Spodoptera ornithogalli (yellow-striped armyworm, cotton cutworm) is a moth of the family Noctuidae.

When first discovered this particular species was thought to be the American representative of S. littoralis as the two species have very similar forms. However, S. ornithogalli is known to have much darker color body with sharper markings.

==Description==

Illustration

The wingspan of the adult moth is 32–44 mm. The fore-wing is brown with tan markings and a blurry white stripe coming from the wing tip. The hind-wing is white with a thin brown margin. Larvae are black with thin yellow stripes on their sides.

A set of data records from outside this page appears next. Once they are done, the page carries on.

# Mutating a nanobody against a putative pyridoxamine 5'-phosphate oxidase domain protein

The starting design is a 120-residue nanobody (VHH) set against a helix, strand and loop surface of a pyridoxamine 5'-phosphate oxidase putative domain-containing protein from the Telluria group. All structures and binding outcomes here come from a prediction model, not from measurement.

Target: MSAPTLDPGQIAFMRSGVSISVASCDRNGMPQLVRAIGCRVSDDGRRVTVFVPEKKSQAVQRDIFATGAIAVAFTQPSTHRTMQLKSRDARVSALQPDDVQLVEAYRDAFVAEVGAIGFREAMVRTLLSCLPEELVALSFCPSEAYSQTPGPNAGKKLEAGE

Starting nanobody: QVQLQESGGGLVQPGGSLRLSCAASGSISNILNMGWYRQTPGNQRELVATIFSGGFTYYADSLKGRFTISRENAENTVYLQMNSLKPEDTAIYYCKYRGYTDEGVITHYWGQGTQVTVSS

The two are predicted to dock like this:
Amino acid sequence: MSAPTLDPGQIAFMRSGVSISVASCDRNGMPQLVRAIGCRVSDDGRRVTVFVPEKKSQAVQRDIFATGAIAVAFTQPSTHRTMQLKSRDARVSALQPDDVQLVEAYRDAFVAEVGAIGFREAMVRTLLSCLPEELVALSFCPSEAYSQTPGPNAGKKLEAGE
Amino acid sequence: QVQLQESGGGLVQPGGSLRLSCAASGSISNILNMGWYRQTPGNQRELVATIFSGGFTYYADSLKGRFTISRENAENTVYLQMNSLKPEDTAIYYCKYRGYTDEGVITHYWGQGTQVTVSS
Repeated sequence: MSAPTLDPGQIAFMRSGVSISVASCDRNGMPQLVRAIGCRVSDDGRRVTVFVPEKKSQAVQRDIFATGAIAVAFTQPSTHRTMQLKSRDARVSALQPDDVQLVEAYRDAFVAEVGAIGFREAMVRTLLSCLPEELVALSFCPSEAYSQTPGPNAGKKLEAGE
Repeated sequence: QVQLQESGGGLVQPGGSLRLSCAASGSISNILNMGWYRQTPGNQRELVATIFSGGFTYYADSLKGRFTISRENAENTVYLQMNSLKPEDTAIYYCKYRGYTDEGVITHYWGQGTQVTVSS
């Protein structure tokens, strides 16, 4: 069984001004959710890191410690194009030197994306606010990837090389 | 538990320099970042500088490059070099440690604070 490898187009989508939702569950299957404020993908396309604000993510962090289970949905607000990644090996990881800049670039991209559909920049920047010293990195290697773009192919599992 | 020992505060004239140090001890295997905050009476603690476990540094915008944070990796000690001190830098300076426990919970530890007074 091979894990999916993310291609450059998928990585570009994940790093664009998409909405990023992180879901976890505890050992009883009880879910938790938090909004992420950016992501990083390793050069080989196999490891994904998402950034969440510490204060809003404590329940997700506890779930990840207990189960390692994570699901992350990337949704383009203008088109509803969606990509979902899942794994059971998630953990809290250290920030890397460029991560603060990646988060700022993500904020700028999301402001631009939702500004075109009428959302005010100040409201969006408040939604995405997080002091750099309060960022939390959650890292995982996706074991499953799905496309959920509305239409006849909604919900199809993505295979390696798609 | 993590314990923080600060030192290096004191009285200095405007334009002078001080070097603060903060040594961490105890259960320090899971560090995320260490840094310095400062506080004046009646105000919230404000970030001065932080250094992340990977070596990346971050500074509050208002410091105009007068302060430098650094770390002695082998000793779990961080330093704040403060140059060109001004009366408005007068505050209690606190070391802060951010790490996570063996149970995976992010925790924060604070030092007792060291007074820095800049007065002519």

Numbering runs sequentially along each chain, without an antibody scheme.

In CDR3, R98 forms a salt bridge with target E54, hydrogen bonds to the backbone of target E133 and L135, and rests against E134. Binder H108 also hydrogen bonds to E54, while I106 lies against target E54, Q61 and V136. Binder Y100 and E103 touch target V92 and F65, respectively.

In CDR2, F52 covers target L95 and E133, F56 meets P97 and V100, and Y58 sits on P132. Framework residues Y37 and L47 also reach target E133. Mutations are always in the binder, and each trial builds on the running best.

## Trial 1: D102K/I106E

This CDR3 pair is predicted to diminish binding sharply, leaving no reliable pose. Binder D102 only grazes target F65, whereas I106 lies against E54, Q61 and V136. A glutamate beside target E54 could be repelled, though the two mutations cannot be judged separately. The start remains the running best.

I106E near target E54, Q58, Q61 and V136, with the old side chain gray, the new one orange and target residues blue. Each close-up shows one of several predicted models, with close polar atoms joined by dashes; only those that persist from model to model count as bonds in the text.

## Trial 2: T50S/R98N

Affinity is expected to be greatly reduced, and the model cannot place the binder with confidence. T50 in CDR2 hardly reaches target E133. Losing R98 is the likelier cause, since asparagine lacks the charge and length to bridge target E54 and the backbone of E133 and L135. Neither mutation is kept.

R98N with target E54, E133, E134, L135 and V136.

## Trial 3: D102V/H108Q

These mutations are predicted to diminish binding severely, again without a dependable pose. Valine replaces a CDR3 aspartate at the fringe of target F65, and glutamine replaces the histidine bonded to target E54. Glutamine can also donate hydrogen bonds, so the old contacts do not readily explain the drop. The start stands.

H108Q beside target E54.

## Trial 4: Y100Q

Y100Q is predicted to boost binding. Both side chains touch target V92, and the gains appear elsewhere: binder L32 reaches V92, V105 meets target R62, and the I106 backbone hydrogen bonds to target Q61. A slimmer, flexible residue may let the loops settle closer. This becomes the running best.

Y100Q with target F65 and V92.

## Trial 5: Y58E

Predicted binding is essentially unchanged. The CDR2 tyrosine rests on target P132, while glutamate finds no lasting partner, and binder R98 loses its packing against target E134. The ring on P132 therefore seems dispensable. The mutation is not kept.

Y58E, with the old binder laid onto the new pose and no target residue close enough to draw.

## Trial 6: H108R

Adults are on wing from April to November depending on the location.

==Distribution==
===Geographic distribution===
====North America====
- Canada: Ontario, Quebec
- Mexico
- United States: Alabama, Arizona, Arkansas, California, Colorado, Connecticut, Delaware, Florida, Georgia, Illinois, Indiana, Iowa, Kansas, Kentucky, Louisiana, Maine, Maryland, Massachusetts, Michigan, Minnesota, Mississippi, Missouri, Nebraska, New Hampshire, New Jersey, New Mexico, New York, North Carolina, Ohio, Oklahoma, Pennsylvania, Rhode Island, South Carolina, Tennessee, Texas, Utah, Virginia, West Virginia, Wisconsin

====Central America and the Caribbean====

- Antigua and Barbuda, Bermuda, Costa Rica, Cuba, Dominica, Dominican Republic, El Salvador, Guatemala, Honduras, Jamaica, Puerto Rico

====South America====
- Argentina
- Bolivia
- Brazil: Acre, Bahia, Federal District, Espírito Santo, Mato Grosso, Mato Grosso do Sul, Pará, Paraná, Rio Grande do Sul, Roraima, Tocantins
- Colombia
- Ecuador
- French Guiana
- Peru
- Suriname
- Venezuela

====Europe====
There were repeated port interceptions throughout 2020, especially on consignments of asparagus from the Americas. Nonetheless so far S. ornithogalli remains otherwise absent from Europe.
- Denmark: Phytosanitation interceptions only.

====Asia====
- Japan: Phytosanitation interceptions only.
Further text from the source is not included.